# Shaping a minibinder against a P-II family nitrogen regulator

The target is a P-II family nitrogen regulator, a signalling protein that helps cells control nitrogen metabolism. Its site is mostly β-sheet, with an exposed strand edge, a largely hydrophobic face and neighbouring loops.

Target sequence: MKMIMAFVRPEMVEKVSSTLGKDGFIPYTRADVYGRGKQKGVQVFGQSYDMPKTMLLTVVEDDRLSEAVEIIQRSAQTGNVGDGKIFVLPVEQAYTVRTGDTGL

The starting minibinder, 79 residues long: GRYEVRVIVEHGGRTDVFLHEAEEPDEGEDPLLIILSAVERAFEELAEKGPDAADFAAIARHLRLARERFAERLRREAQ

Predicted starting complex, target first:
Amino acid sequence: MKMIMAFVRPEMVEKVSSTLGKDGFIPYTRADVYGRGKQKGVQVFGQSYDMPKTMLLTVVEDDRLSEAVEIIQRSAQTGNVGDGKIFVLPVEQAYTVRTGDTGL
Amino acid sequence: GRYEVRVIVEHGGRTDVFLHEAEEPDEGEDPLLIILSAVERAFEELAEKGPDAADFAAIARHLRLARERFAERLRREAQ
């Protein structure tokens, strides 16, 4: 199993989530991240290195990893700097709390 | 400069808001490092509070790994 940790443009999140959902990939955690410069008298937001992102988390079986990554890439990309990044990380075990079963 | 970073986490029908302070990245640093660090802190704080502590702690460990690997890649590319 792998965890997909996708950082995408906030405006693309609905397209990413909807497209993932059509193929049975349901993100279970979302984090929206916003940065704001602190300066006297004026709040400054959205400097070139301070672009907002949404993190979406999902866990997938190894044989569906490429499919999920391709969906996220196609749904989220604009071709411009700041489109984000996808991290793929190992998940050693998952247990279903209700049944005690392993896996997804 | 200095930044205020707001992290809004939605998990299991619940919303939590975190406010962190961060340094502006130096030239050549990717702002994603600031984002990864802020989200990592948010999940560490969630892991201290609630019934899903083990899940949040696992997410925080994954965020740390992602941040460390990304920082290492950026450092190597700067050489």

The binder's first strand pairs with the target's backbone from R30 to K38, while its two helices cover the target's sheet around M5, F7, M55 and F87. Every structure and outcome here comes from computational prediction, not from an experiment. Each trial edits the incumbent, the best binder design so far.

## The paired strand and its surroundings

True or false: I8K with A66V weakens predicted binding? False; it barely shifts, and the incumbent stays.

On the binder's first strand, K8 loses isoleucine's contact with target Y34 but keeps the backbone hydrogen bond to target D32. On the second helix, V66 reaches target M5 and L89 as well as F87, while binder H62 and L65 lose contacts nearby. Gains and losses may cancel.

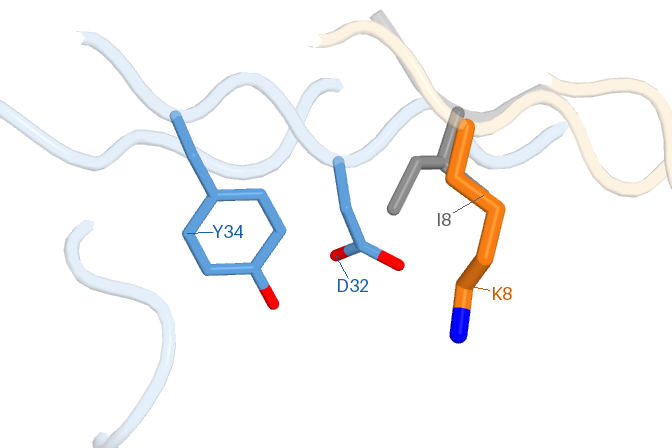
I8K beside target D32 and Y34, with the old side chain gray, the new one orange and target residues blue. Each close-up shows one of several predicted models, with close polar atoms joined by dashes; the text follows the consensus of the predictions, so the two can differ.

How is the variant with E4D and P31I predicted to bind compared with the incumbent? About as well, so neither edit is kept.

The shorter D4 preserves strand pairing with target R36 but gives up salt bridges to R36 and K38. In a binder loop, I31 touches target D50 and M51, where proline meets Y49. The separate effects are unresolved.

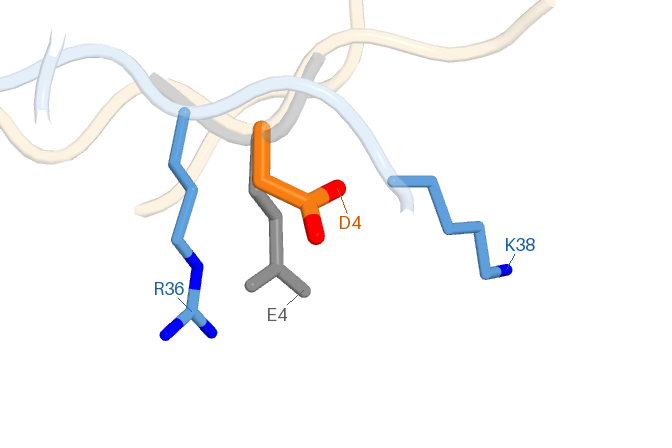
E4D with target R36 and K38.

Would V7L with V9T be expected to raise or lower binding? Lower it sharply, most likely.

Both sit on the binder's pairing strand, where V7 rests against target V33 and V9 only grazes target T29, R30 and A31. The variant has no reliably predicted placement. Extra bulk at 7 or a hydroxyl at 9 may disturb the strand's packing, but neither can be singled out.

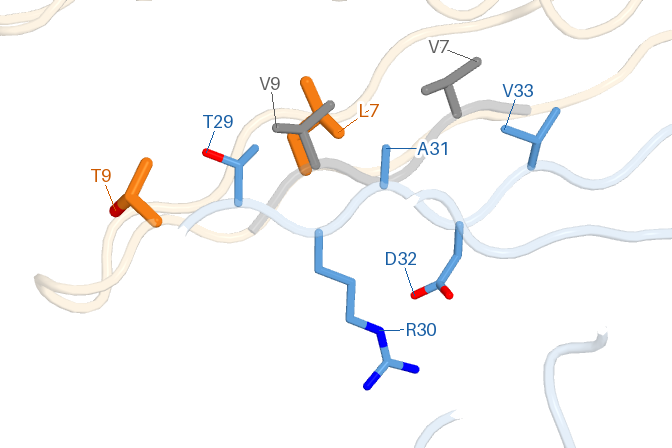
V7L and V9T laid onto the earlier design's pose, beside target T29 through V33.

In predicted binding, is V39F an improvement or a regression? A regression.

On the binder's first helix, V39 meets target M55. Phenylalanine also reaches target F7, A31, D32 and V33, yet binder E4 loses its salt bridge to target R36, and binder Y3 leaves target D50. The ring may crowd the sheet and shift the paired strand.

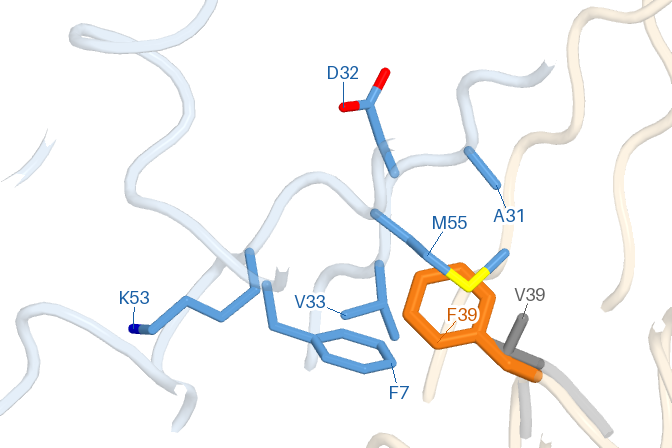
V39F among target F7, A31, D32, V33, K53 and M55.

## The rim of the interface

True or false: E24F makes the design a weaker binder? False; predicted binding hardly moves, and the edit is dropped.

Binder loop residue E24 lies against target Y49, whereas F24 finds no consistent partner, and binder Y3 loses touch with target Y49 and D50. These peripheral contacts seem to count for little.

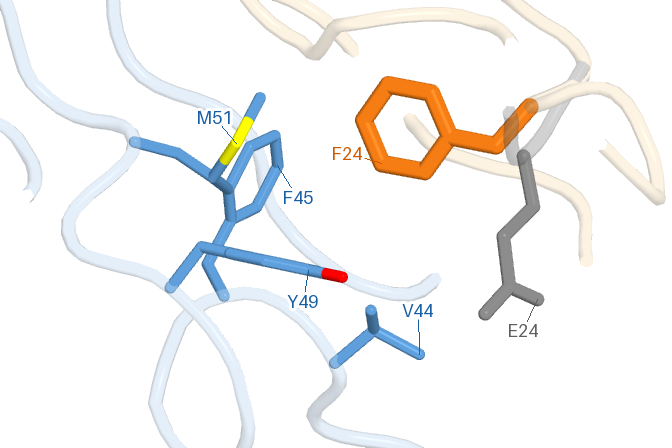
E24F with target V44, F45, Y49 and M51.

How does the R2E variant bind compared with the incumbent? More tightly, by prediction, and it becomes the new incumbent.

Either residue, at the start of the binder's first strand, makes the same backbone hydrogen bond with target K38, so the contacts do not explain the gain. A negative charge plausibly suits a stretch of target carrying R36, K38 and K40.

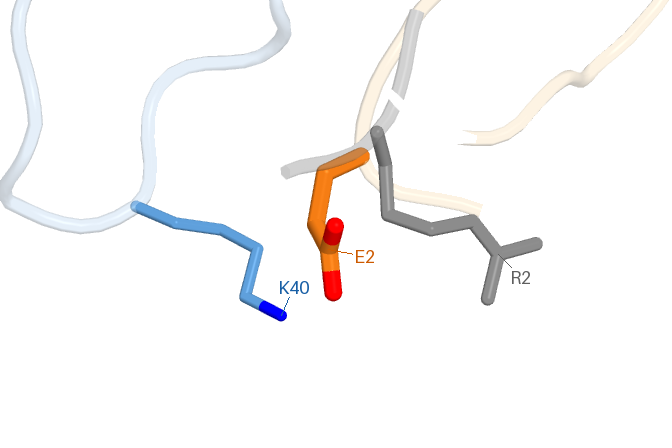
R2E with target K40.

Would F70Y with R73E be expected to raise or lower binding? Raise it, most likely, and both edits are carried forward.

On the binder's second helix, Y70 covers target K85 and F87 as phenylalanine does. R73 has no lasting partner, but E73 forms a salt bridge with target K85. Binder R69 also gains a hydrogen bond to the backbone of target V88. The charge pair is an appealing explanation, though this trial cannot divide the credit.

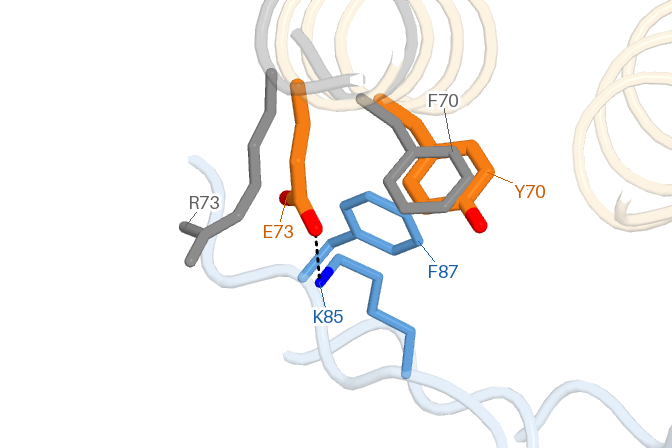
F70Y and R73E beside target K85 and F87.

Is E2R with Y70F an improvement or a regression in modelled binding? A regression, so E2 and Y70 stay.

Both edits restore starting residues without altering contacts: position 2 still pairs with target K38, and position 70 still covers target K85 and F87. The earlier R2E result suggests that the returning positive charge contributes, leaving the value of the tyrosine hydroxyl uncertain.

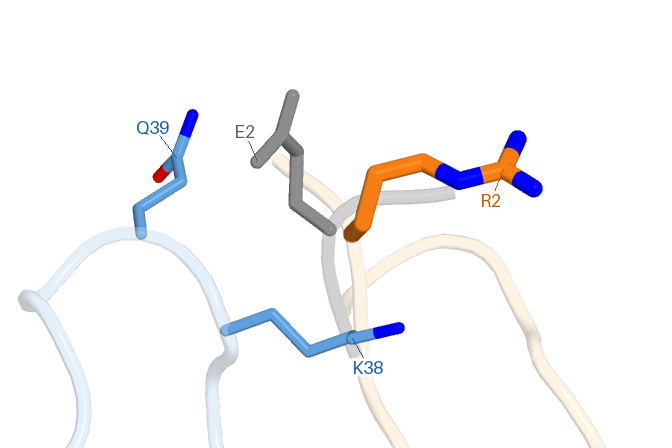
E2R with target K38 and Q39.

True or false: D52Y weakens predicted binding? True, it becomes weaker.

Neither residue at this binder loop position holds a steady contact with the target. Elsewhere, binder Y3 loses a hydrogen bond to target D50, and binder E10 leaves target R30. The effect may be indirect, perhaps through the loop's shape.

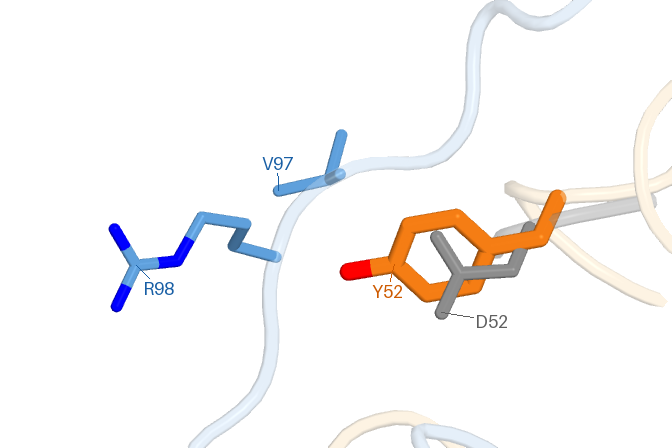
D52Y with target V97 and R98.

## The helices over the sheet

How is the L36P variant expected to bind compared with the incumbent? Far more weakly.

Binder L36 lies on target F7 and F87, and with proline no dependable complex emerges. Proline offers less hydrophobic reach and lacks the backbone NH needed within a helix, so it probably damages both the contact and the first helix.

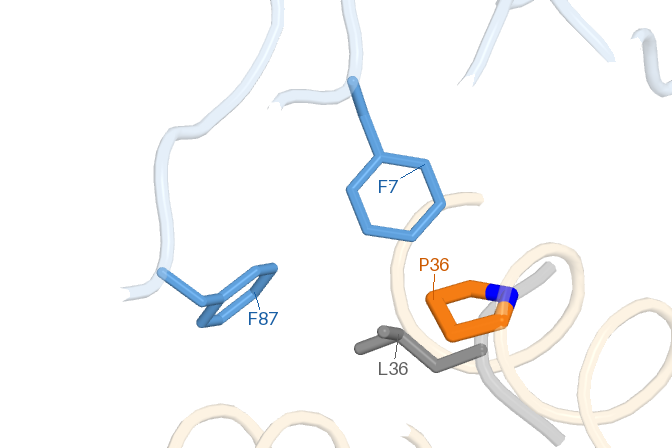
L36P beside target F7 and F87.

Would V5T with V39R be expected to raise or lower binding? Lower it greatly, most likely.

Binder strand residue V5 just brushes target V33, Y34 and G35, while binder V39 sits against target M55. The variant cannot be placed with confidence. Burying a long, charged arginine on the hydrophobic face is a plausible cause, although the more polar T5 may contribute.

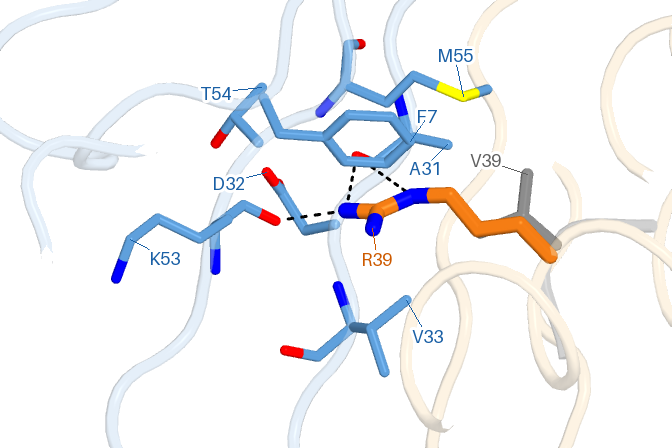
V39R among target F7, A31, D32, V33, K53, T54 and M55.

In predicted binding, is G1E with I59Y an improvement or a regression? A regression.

* * *

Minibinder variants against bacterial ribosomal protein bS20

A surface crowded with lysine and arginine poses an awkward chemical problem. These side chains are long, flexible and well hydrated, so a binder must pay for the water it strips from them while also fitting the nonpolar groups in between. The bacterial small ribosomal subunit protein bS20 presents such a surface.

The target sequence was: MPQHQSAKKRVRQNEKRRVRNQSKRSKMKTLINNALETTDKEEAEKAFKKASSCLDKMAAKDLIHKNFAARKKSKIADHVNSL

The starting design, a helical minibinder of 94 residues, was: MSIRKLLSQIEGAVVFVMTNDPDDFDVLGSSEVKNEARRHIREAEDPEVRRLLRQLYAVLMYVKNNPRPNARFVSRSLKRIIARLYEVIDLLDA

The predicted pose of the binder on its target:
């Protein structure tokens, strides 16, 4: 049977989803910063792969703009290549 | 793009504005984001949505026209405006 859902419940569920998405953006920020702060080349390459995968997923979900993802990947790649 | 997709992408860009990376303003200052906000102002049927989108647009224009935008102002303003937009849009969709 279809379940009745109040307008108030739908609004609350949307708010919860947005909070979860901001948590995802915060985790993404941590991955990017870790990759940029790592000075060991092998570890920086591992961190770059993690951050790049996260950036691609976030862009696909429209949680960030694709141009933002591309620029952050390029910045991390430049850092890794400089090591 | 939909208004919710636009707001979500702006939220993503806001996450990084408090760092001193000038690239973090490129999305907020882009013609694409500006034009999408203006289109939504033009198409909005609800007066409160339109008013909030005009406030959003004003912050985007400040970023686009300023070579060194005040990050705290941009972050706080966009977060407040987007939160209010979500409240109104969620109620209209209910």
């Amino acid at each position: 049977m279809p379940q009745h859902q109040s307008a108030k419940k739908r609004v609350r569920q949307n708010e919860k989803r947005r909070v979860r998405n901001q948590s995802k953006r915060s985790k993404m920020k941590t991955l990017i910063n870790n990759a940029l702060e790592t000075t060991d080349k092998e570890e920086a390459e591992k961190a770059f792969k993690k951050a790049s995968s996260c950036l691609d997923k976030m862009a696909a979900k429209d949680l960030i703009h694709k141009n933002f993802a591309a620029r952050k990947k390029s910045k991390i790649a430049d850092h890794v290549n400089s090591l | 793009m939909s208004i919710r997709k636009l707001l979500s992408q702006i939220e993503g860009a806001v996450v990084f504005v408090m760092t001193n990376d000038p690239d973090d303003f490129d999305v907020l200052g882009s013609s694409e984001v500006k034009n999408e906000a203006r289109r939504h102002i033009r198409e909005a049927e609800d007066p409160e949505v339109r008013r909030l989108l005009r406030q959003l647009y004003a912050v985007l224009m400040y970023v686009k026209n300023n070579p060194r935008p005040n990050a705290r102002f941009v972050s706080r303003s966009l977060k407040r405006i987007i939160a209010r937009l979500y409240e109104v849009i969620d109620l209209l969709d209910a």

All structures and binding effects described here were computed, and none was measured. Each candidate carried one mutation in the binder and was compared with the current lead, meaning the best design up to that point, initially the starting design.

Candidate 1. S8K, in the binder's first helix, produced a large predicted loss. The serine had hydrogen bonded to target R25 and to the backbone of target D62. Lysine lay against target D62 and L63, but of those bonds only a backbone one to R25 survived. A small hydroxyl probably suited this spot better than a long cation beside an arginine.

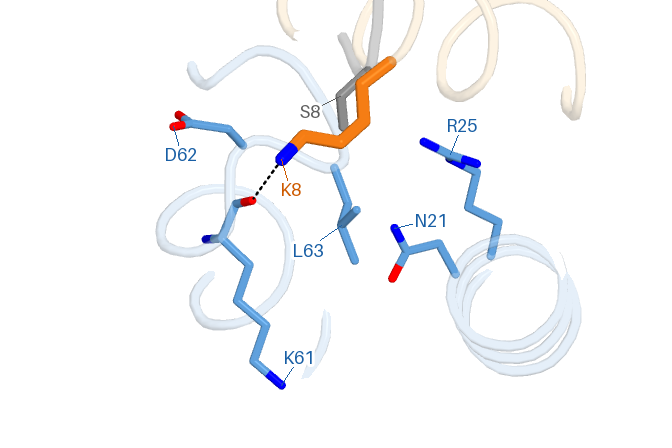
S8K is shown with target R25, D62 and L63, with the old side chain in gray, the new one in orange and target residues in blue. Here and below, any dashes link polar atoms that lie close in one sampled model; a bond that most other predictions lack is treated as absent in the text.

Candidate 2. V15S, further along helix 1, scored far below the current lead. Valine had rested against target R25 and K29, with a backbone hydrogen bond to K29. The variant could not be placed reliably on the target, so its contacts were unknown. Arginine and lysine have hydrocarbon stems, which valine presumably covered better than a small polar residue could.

--

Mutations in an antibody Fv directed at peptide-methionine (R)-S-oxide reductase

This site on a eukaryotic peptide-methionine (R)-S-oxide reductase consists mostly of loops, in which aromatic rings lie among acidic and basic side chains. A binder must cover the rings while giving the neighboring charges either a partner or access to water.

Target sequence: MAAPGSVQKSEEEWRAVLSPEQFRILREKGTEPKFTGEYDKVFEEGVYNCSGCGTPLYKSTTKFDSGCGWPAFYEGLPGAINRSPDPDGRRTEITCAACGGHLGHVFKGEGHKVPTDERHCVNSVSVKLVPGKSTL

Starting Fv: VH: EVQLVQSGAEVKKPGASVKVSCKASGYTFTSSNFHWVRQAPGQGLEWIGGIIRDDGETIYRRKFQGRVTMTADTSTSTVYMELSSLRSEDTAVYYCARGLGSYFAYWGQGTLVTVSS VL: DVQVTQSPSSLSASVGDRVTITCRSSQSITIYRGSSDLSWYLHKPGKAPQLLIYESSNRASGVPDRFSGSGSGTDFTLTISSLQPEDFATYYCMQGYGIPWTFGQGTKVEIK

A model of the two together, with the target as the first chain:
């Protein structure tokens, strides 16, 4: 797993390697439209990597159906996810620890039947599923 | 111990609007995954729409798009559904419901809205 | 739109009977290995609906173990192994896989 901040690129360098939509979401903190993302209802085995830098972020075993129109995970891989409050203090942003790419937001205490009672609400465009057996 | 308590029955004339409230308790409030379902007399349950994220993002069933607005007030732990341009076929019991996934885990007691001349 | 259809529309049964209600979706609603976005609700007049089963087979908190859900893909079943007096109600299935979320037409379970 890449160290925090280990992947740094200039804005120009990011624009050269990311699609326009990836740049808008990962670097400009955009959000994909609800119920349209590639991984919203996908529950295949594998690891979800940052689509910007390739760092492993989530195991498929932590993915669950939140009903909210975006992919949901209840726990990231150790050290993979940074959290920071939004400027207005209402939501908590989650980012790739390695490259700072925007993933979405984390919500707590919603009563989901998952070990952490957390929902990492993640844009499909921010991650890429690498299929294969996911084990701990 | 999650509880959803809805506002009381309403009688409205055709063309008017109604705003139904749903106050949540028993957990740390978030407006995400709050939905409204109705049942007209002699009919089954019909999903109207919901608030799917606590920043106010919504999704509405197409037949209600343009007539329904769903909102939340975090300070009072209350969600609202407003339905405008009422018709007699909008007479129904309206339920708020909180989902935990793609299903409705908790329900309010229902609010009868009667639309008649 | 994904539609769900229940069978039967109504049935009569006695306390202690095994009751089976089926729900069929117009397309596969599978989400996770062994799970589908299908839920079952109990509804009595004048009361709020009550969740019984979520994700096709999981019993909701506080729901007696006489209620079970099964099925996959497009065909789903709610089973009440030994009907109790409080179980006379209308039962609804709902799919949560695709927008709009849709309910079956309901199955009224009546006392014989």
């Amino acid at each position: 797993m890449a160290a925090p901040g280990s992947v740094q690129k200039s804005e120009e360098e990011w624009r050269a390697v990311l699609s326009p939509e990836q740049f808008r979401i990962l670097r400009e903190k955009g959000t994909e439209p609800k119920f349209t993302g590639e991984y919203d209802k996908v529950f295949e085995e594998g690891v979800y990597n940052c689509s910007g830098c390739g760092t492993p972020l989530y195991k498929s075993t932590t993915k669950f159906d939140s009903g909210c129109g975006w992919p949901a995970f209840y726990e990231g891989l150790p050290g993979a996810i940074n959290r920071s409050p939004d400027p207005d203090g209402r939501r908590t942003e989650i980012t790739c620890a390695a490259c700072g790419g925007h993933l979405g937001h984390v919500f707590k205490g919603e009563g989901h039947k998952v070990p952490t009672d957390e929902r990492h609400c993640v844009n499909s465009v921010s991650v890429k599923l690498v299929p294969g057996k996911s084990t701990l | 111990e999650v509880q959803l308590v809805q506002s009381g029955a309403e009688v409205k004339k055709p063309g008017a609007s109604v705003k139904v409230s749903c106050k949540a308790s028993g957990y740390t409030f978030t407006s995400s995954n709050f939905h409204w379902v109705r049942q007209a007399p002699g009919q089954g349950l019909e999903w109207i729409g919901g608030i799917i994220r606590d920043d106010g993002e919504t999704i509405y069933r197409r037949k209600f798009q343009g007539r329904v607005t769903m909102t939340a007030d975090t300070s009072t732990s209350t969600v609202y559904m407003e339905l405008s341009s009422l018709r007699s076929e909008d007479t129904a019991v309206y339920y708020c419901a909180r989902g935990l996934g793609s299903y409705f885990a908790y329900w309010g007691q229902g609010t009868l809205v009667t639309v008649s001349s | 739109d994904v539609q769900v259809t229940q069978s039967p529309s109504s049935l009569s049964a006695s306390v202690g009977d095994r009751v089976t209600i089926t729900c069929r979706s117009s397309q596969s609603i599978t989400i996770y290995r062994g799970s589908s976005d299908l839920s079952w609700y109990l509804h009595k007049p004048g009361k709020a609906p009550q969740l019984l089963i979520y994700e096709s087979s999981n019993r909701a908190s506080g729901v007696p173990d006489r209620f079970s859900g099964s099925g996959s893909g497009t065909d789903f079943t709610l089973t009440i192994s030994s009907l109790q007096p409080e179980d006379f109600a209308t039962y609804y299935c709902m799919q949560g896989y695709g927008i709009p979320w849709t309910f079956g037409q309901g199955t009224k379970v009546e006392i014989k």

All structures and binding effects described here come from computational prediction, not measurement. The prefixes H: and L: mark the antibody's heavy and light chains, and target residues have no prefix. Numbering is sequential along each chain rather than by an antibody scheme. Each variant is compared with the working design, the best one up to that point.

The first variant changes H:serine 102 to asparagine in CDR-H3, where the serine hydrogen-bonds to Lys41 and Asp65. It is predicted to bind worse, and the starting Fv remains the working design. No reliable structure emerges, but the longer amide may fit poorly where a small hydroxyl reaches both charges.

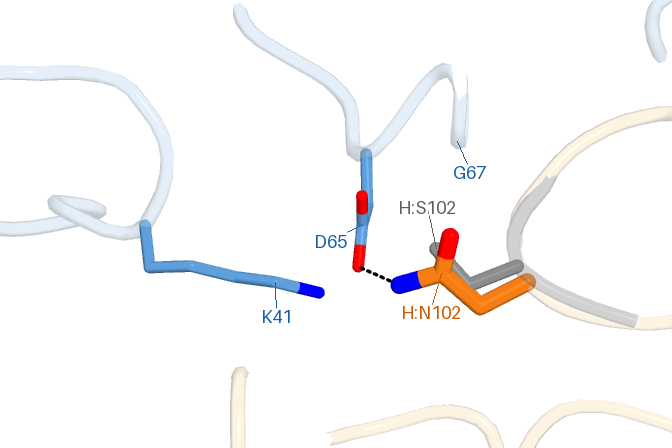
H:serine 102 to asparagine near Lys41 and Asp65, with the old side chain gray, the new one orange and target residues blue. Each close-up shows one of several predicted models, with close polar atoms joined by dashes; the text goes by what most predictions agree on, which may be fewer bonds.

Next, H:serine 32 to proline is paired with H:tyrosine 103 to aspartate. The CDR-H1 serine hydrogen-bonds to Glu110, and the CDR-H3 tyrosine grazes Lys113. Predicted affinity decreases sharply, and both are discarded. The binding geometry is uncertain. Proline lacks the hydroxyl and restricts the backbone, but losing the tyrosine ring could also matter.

◆ Exercise requirements:
Among the lines of the entries, count those containing the string "makes" and give only the number.

◆ Expected output:
2